**Exercise:** Your answer should consist of each line below that contains the string "heme".

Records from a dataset

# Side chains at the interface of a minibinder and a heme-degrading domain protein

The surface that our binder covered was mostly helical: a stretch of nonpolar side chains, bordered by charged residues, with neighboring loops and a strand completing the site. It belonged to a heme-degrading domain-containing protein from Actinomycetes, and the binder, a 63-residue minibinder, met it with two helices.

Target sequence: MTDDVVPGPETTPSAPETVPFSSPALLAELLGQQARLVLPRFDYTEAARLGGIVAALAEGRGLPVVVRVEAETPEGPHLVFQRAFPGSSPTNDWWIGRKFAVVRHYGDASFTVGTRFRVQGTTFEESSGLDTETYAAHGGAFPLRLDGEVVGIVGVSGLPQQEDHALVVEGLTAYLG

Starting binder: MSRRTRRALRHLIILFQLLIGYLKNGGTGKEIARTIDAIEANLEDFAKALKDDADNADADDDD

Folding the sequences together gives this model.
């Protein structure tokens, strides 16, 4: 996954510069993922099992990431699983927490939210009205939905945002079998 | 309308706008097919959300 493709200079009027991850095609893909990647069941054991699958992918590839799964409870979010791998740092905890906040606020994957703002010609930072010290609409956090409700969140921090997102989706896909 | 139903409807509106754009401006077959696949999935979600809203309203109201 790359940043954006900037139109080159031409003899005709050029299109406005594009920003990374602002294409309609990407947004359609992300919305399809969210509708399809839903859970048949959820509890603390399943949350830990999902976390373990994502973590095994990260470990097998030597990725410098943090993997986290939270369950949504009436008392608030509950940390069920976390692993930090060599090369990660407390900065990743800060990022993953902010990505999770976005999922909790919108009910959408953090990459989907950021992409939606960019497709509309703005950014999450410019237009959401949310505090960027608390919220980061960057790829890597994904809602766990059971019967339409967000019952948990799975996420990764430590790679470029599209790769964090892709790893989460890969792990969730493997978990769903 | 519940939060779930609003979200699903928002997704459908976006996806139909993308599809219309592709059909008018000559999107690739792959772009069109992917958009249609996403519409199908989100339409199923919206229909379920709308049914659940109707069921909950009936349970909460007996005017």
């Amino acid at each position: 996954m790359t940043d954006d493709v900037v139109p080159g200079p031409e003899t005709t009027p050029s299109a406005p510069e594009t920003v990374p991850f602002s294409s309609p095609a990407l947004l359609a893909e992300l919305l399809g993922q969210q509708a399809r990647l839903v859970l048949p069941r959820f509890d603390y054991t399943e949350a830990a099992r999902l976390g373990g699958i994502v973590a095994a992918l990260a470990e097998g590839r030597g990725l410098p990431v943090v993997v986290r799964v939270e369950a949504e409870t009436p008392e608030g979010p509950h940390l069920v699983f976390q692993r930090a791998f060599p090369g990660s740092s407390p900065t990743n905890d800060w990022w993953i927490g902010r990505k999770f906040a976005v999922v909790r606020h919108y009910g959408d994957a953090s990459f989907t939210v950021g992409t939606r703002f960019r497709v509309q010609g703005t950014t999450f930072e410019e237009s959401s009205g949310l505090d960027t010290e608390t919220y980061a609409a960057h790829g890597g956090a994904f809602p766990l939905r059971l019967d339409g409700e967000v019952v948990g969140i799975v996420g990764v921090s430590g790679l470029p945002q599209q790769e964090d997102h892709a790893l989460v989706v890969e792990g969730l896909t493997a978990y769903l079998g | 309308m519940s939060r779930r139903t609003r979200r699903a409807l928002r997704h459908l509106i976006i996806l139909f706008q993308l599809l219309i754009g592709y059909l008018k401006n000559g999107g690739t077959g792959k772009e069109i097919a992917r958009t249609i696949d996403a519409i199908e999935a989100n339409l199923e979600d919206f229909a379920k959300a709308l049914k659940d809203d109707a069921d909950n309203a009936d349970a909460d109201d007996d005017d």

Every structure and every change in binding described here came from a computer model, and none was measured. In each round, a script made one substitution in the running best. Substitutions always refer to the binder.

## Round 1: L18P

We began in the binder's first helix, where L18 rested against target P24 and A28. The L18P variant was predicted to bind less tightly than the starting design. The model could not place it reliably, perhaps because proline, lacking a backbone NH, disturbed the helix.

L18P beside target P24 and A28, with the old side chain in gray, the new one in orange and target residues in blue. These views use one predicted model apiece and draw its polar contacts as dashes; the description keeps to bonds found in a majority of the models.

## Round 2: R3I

**Result of this exercise:**
# Side chains at the interface of a minibinder and a heme-degrading domain protein
The surface that our binder covered was mostly helical: a stretch of nonpolar side chains, bordered by charged residues, with neighboring loops and a strand completing the site. It belonged to a heme-degrading domain-containing protein from Actinomycetes, and the binder, a 63-residue minibinder, met it with two helices.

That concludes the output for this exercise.